:: Task description ::
Wherever "predicted" appears in a line of the listing, that line should be returned.

═══ Input records ═══

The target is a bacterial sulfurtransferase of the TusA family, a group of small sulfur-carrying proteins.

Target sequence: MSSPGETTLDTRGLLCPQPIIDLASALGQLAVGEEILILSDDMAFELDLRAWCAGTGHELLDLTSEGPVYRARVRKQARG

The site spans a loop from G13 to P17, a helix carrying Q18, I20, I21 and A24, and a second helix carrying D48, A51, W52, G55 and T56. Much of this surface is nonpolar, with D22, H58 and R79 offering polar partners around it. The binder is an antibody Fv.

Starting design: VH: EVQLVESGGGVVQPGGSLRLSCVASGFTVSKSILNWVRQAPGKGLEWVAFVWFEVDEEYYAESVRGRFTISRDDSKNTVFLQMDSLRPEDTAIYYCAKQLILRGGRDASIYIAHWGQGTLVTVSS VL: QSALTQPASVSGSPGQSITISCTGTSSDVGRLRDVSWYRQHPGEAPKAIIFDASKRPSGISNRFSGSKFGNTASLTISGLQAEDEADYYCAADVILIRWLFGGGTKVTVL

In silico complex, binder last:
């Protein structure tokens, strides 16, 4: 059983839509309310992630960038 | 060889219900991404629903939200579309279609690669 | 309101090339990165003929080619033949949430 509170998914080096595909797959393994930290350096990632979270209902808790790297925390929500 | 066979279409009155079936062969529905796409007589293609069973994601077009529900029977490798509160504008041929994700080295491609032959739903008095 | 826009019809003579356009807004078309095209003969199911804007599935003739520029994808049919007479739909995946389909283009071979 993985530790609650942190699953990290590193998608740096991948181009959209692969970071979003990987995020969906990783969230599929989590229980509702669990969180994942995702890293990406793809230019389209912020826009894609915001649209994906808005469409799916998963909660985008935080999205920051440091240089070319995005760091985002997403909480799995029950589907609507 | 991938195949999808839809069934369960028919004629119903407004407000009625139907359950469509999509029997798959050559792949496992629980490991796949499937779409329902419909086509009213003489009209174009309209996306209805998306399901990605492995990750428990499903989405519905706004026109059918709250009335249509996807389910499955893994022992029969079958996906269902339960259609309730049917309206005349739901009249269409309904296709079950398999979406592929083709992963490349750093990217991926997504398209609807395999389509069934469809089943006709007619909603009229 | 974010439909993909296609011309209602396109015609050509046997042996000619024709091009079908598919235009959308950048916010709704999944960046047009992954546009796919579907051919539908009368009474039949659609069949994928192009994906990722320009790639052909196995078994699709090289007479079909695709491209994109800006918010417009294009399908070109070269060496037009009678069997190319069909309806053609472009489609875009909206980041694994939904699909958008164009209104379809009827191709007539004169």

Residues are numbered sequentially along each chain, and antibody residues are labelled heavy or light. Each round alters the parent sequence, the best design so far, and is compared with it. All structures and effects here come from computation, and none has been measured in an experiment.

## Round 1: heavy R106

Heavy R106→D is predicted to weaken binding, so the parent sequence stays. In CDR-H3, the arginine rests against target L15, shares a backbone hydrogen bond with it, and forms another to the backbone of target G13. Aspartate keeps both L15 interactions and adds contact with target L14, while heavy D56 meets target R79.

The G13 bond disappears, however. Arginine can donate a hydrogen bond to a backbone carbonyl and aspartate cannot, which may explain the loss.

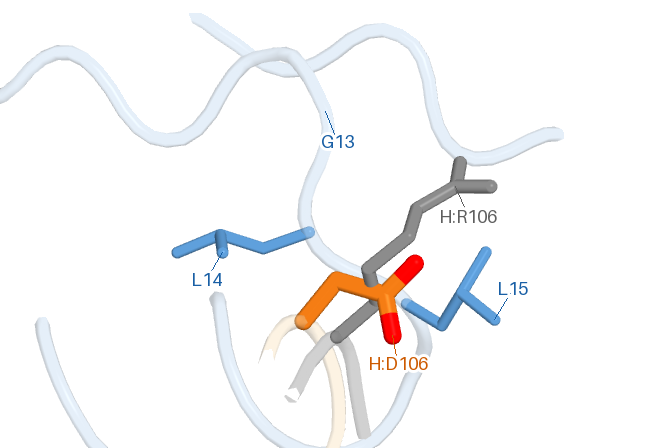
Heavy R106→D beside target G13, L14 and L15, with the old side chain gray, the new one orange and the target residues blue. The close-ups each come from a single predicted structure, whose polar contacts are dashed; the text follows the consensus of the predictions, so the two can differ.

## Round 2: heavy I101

═══

:: Problem solution ::
Heavy R106→D is predicted to weaken binding, so the parent sequence stays. In CDR-H3, the arginine rests against target L15, shares a backbone hydrogen bond with it, and forms another to the backbone of target G13. Aspartate keeps both L15 interactions and adds contact with target L14, while heavy D56 meets target R79.
Heavy R106→D beside target G13, L14 and L15, with the old side chain gray, the new one orange and the target residues blue. The close-ups each come from a single predicted structure, whose polar contacts are dashed; the text follows the consensus of the predictions, so the two can differ.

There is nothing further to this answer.